Brief: The task for the listing below is to write out exactly the lines starting at the one containing "Model: Seemingly not;" and ending at the one containing "User: Your verdict", both included. Pictures are to be omitted.

Dataset excerpts:
========================
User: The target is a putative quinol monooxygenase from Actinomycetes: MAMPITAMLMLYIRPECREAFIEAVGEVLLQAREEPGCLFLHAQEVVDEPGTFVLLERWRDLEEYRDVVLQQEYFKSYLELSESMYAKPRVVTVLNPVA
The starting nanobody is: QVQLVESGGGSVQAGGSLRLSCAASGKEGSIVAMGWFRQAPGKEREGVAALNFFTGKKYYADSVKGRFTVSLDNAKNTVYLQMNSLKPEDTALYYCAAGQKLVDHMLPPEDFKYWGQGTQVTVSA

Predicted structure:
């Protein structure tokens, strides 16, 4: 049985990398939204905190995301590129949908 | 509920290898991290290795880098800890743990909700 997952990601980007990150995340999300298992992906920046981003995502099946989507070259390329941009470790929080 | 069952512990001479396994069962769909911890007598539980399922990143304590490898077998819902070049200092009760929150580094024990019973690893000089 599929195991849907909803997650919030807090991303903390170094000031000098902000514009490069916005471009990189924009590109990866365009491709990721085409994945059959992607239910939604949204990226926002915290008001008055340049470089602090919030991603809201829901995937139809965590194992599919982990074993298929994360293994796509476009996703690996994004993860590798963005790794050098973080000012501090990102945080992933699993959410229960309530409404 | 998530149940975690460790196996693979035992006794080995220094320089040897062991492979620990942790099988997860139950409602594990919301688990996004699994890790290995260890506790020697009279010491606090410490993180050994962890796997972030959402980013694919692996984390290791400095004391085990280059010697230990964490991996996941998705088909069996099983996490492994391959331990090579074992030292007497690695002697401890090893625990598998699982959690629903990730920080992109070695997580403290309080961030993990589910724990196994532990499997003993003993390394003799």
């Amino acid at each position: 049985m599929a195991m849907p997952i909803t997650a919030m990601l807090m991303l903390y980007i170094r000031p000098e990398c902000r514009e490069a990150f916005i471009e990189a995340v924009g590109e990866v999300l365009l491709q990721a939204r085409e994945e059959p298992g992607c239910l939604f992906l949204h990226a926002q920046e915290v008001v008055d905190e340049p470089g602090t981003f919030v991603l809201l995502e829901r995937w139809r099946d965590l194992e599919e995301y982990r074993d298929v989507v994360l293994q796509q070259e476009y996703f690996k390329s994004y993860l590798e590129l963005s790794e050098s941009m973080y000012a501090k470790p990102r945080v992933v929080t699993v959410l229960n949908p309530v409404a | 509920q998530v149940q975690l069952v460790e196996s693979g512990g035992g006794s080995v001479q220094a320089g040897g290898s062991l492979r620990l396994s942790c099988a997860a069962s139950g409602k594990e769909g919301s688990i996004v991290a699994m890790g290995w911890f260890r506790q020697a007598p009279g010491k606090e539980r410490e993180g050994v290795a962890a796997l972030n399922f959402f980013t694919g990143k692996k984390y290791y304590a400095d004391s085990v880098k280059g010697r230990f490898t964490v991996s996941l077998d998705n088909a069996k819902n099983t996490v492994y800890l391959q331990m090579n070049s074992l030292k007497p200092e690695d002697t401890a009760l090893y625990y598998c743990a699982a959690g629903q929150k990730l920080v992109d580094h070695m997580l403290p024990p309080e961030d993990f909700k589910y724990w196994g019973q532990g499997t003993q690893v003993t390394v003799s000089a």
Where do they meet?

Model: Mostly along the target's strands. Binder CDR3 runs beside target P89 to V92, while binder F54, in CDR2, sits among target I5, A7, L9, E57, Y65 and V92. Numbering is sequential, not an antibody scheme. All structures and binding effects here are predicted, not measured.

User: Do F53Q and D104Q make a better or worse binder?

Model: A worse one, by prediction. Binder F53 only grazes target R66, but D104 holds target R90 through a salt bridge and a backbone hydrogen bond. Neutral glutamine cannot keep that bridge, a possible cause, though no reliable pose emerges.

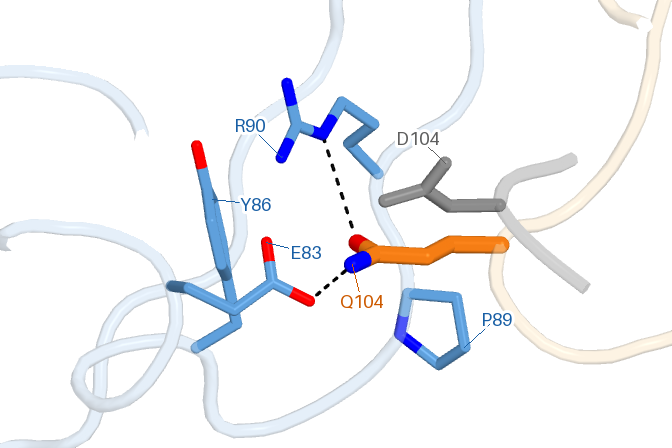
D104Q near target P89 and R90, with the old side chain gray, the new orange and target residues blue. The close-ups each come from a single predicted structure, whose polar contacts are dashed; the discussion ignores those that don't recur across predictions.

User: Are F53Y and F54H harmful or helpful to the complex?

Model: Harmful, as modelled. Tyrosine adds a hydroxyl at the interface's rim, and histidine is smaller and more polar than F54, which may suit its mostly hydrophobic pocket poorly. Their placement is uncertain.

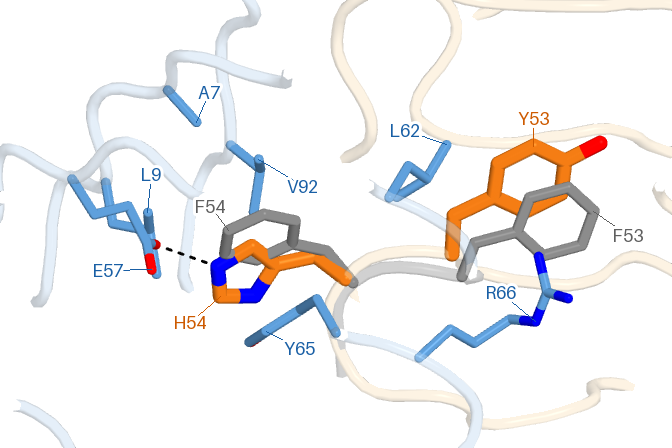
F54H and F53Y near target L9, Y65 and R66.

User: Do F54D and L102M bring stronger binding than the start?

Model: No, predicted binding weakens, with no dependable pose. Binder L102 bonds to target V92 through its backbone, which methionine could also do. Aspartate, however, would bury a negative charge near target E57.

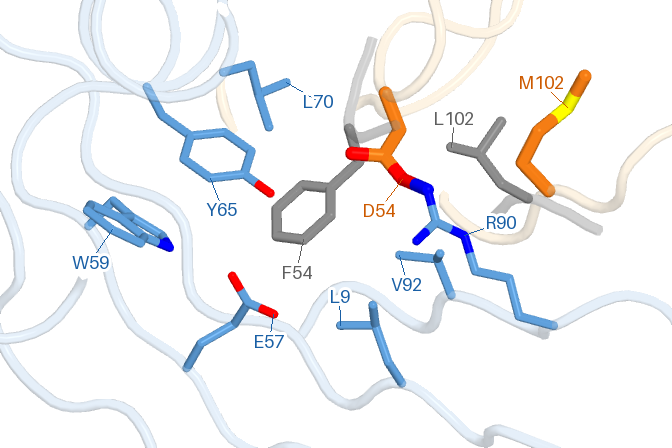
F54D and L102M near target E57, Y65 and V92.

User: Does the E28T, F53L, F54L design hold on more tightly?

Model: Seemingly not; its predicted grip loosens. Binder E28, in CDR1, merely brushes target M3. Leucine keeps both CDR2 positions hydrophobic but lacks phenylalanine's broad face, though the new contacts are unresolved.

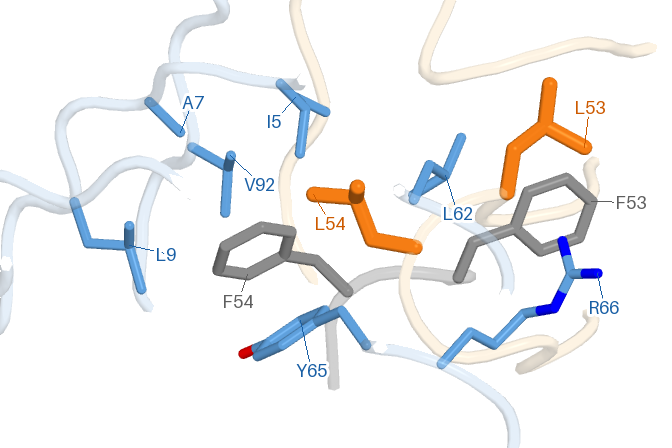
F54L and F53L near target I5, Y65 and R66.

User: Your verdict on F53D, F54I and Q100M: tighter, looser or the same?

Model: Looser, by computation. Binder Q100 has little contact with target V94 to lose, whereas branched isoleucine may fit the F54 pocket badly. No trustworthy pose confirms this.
========================
Exercise result:
Model: Seemingly not; its predicted grip loosens. Binder E28, in CDR1, merely brushes target M3. Leucine keeps both CDR2 positions hydrophobic but lacks phenylalanine's broad face, though the new contacts are unresolved.

F54L and F53L near target I5, Y65 and R66.

User: Your verdict on F53D, F54I and Q100M: tighter, looser or the same?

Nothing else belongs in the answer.